El “dogma” del amor a los pobres

  Mounier en una carta a R. Garaudy le decía:

         “Mi Evangelio es el evangelio de los pobres. Jamás nada me hará alegrarme de lo que pueda dividir al mundo y a la esperanza de los pobres. Sé que esto no es política, pero es un primer paso en toda política, y una razón suficiente para rechazar a ciertos políticos”[1].

         El amor a los pobres nos define como cristianos. Nadie se puede escabullir ante esta realidad insoslayable. Cristo manifestó su preferencia por ellos, y aquellos que nos consideramos sus seguidores no nos cabe otra opción que la de mirar con amor misericordioso a los pobres, en los que vemos a Cristo, quien manifestó su identificación con ellos: “aquello que hagáis a uno de estos, me lo hacéis a mí” (Cf. Mt 25,40).

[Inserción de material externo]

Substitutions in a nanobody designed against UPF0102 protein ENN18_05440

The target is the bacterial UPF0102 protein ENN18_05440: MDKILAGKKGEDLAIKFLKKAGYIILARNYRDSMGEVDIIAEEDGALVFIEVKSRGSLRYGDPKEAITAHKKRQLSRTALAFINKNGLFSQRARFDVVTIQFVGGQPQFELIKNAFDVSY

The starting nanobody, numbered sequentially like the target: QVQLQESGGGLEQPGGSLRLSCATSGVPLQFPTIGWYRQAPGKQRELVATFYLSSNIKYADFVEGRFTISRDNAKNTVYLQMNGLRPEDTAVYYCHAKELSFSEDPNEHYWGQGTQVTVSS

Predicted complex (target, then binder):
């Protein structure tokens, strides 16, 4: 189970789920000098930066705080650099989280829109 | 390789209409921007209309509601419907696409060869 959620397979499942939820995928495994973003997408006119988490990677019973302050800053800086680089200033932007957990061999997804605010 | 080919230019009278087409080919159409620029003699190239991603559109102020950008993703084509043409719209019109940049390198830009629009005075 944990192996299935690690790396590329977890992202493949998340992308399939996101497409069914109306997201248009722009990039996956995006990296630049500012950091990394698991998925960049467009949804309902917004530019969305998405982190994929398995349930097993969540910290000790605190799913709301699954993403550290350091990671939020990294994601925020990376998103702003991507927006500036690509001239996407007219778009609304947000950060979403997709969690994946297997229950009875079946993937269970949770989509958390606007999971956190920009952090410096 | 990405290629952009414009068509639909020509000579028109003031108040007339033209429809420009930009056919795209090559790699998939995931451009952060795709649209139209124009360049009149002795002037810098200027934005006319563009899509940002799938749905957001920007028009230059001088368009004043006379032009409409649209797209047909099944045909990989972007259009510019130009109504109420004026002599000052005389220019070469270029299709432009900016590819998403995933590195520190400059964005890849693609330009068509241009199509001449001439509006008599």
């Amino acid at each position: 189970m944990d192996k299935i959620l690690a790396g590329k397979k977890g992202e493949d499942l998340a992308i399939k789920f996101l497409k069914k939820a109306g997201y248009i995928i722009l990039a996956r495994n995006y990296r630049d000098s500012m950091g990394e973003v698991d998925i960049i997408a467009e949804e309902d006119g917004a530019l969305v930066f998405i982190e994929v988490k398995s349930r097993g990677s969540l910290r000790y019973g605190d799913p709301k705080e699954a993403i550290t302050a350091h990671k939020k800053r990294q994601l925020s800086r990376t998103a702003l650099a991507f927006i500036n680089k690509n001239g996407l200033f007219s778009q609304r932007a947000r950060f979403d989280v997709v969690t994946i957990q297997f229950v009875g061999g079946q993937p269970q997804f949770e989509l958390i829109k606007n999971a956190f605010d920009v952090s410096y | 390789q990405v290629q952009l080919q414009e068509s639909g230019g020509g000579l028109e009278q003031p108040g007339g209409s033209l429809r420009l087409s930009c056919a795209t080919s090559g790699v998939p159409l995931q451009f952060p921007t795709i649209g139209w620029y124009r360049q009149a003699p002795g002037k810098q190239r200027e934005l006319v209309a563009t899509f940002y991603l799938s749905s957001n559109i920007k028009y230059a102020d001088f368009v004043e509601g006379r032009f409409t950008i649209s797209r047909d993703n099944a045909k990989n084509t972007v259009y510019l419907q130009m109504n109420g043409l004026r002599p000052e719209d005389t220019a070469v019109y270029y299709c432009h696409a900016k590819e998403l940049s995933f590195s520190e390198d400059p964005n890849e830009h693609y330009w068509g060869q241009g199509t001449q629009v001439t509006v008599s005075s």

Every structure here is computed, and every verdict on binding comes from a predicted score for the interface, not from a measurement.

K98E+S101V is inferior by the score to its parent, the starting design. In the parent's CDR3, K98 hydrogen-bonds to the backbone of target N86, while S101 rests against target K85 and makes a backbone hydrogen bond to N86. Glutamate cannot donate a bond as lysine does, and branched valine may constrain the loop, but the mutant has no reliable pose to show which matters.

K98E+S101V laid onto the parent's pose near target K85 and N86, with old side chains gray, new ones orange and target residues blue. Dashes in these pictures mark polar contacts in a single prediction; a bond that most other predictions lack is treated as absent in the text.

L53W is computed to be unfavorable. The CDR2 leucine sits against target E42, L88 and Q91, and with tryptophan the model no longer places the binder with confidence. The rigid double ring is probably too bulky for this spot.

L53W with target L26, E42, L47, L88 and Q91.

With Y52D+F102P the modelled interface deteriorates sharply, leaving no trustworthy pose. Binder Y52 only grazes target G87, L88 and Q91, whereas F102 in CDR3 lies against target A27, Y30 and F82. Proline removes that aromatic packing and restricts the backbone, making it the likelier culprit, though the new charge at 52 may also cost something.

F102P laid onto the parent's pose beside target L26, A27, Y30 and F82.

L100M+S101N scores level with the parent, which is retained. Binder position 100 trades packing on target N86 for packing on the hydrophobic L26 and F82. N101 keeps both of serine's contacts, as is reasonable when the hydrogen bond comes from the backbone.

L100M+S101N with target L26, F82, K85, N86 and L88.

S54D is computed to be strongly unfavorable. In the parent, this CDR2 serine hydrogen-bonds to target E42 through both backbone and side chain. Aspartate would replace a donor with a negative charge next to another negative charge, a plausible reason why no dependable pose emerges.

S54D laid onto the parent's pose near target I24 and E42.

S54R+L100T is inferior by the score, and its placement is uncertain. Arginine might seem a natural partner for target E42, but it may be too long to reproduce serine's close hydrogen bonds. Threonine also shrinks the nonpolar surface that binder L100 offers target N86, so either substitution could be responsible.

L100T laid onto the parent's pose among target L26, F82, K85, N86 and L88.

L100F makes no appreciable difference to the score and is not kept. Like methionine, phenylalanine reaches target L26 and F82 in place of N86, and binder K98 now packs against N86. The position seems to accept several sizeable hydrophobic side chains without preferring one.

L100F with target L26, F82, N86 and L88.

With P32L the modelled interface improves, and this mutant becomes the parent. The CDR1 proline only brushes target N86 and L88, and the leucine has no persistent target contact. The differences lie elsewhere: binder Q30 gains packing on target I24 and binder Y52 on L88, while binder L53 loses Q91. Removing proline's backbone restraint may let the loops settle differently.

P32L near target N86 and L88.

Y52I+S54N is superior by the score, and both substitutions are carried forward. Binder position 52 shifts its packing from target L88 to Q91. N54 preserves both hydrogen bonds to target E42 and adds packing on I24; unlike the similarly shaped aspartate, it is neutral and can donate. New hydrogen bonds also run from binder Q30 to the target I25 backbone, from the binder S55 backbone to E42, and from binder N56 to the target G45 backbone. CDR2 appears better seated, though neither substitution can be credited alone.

         “Mirad que tenéis hermanos necesitados, y quien no los tiene por hermanos, no tenga a Dios por Padre, del cual se dice: Padre Nuestro” (San Juan de Ávila)

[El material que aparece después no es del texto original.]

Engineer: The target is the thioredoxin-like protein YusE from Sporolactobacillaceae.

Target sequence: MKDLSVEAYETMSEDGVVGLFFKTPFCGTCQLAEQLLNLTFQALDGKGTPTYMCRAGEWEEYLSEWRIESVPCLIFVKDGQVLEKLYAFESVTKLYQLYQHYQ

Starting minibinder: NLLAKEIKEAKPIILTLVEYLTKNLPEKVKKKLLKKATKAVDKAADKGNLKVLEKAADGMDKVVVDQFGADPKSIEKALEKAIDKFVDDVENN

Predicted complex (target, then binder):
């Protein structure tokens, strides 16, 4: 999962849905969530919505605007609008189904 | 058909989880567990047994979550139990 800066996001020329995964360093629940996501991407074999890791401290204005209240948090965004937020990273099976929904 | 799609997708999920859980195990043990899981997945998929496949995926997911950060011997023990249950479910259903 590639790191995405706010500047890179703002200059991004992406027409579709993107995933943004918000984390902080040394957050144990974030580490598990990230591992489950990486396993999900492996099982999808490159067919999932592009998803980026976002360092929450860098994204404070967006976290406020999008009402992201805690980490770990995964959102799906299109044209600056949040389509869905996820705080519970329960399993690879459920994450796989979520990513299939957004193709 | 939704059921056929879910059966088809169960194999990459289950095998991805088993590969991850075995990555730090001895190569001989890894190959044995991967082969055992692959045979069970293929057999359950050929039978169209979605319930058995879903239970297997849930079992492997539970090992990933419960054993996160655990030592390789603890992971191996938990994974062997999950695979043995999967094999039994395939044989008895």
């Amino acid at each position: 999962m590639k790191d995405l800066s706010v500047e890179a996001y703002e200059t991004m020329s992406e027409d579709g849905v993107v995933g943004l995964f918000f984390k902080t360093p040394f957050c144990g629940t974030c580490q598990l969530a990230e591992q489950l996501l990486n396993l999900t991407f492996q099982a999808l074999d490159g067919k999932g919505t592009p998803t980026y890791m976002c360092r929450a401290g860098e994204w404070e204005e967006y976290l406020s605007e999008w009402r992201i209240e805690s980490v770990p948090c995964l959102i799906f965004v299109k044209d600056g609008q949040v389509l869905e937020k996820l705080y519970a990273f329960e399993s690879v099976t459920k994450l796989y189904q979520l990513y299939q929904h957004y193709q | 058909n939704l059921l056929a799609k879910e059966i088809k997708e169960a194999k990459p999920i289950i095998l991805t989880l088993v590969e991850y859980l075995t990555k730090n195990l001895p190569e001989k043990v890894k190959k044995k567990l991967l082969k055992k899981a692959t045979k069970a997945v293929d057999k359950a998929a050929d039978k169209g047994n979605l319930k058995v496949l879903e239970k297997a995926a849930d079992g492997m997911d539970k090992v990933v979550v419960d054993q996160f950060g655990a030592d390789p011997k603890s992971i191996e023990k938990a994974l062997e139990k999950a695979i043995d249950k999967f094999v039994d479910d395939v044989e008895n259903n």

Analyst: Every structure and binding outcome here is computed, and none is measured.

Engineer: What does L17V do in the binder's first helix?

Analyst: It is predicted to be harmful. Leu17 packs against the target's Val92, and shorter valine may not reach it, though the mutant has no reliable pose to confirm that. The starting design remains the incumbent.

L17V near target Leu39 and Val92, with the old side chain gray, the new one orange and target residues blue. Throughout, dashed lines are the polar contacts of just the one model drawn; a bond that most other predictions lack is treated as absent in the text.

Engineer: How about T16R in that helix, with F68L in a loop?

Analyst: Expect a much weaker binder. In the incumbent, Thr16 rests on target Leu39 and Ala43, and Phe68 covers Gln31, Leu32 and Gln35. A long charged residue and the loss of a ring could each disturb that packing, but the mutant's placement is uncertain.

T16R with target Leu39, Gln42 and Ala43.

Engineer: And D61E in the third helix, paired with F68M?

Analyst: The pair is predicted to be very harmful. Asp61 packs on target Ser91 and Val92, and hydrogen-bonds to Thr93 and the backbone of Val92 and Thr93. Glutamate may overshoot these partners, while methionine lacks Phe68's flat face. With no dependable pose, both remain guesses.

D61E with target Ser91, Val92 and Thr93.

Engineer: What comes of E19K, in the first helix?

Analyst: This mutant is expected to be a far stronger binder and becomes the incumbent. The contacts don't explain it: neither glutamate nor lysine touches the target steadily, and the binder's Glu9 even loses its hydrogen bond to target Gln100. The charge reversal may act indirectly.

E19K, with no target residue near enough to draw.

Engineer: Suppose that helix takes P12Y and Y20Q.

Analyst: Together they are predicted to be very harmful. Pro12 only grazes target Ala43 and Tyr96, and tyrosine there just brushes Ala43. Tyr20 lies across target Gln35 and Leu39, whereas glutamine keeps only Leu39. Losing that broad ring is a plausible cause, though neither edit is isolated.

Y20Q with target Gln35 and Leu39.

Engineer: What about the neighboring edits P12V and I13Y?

         San Vicente de Paúl a las Hijas de la Caridad: “No debéis olvidar que los pobres son nuestros dueños; tenemos que amarlos y obedecerles”

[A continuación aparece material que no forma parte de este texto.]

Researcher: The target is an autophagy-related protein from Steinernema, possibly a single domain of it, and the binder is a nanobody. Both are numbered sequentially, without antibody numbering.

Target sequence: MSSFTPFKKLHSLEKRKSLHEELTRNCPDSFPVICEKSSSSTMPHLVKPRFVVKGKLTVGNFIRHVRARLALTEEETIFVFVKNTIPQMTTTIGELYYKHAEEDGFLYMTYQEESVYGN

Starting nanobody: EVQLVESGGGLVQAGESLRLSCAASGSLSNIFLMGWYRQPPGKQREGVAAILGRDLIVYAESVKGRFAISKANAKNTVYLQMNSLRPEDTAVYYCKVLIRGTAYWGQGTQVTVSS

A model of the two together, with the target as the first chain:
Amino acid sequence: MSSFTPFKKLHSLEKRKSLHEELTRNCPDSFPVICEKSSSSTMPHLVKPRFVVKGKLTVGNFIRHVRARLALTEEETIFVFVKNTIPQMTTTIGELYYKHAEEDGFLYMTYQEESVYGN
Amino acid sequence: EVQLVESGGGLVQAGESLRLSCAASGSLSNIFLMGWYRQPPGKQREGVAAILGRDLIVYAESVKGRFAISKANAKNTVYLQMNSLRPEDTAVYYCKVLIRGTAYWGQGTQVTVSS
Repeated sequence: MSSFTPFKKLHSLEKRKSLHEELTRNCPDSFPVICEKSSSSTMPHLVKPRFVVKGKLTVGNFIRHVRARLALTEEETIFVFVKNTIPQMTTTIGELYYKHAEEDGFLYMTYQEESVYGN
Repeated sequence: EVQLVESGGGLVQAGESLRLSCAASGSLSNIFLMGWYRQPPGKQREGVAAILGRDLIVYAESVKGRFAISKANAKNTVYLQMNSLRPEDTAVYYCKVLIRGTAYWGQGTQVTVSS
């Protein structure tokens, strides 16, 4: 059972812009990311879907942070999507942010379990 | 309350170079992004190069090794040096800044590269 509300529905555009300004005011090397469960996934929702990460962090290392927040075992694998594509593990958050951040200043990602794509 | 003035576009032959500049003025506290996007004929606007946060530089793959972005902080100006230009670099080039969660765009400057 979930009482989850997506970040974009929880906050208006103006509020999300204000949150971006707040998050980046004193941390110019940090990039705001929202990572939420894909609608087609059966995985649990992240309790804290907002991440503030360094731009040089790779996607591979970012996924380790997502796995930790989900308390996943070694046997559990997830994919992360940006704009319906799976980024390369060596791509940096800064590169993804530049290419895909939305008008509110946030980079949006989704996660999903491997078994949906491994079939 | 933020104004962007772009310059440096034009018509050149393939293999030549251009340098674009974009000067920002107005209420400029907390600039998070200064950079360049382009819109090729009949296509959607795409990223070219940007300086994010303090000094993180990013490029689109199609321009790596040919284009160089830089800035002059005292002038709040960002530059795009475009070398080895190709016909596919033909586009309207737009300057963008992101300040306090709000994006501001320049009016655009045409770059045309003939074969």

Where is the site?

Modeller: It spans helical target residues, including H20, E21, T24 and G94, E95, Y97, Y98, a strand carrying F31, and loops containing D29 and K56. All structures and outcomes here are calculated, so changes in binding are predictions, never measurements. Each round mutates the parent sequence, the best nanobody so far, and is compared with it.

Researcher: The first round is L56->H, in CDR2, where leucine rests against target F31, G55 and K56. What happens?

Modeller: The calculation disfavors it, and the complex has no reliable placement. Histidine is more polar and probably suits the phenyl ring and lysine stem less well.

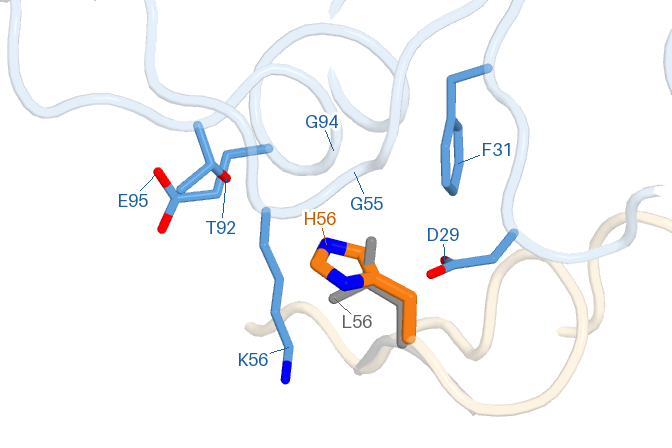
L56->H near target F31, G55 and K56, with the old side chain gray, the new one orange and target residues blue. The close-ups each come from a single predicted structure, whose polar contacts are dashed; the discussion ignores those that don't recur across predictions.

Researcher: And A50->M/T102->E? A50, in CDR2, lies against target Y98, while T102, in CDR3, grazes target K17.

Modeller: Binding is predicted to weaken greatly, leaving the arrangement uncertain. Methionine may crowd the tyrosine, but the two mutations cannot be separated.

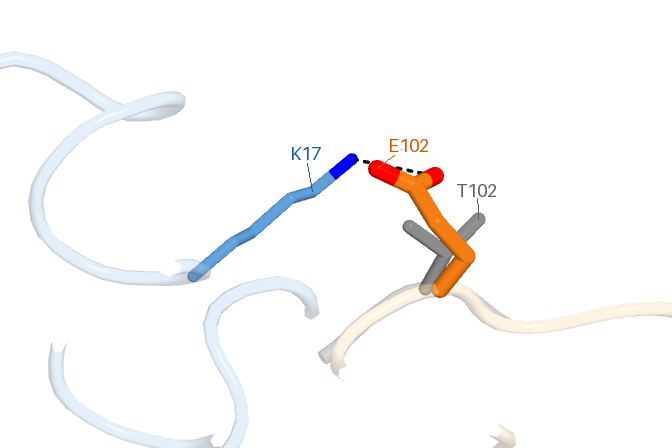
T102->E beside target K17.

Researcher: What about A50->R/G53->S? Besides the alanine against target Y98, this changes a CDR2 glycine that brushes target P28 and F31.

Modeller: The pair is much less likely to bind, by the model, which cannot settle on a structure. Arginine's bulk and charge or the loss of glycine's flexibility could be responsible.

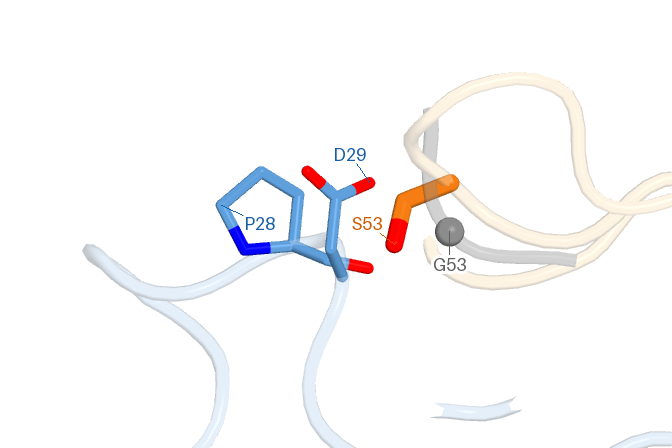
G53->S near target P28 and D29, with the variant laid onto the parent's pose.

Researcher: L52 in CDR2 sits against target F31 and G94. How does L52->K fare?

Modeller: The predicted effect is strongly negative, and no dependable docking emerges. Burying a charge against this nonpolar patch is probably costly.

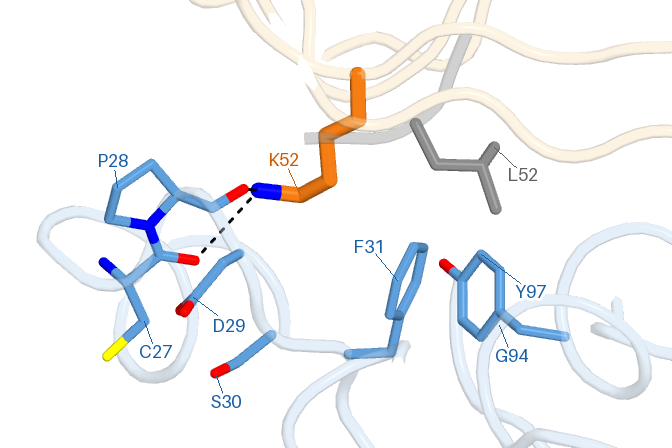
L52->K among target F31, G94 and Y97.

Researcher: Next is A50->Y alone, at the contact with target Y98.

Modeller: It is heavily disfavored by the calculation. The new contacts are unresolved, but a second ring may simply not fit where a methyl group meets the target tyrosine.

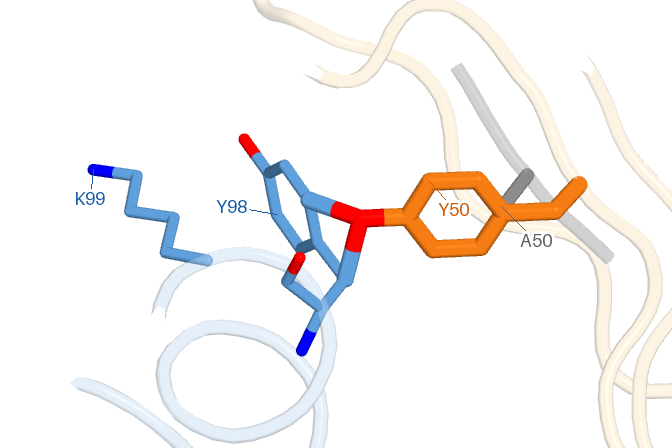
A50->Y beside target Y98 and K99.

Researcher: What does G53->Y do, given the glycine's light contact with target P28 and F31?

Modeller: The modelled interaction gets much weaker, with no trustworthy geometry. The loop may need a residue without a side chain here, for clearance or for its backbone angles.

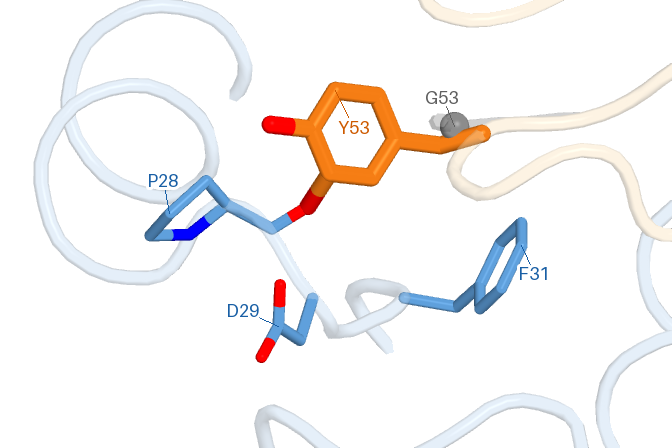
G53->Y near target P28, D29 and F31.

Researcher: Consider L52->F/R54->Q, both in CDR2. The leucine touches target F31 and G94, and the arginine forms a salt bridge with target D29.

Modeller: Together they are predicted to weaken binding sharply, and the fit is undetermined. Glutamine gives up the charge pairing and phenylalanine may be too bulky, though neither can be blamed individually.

         “Hombre cerrado en sí mismo, que come y bebe y no piensa en los demás; el hombre encerrado dentro de las solas dimensiones del tiempo, obtuso en lo tocante a las necesidades de otros; el que no le interesa si se trata de Dios  o del prójimo; el hombre que habla de derechos, pero que es insensible a los deberes; el hombre que se considera justo y seguro de sí”[2].

         “La frecuencia y la intensidad del deseo de compartir, de dar y sacrificarse no son tan sorprendentes si consideramos las condiciones de la existencia de la especie humana. Lo sorprendente es que esta necesidad se haya reprimido tanto que el egoísmo se ha vuelto la regla en las sociedades industriales (y en muchas otras), y la solidaridad, la excepción; pero paradójicamente, este mismo fenómeno es causado por la necesidad de unión. Una sociedad cuyos principios son la adquisición, el lucro y la propiedad produce un carácter social orientado a tener, y después de que se establece la pauta dominante, nadie desea ser un extraño, o un paria; para evitar este riesgo, todo el mundo se adapta a la mayoría, que sólo tiene en común el antagonismo mutuo”[3].

          En la lógica del mundo de las cosas cuanto más das menos te queda. En cambio, en la lógica del Reino, en la lógica de Dios, cuanto más das más creces: “… mi espíritu que más se acrecienta cuanto más lo reparto”[4].

          “A ti mismo te aprovecha lo que dieres al necesitado; para ti mismo aumenta lo que disminuye tu hacienda. Te alimenta a ti el pan que dieres al pobre, porque quien se compadece del pobre se sustenta a sí mismo de los frutos de su humanidad. La misericordia se siembra en la tierra y germina en el cielo. Se planta en el pobre y se multiplica delante de Dios”[5].

         Sólo se tiene lo que se da, sólo se encuentra lo que se pierde, sólo germina lo que se entierra.

         Darlo todo es tenerlo todo.

          Los míseros, los pobres buscan agua y no la hay,

          su lengua de sed está reseca.

          Yo, el Dios de Israel, no los abandonaré (Is 41,17).

 

ACTUALIDAD CATÓLICA

 

[1] En DOMINGO MORATALLA, A., Un humanismo del siglo XX: el personalismo, Ed. Cincel, Madrid, 1986, p.93.

[2] Cf. GIORDANO CABRA, P., Amarás con todas tus fuerzas (pobreza), Sal Terrae, Santander 1982, p.82-83.

[3] FROMM, E., El arte de amar, Ed. Paidós, Barcelona, 1984,  pp.107-108.

[4] UNAMUNO, M., Diario íntimo, Alianza Editorial, Madrid, 1983, p.157.

[5] SAN AMBROSIO, en SIERRA BRAVO, R, Doctrina social y económica de los padres de la Iglesia, Cia, Bibliografica Española, SA, Madrid 1967,n.1391, pp.677‑8.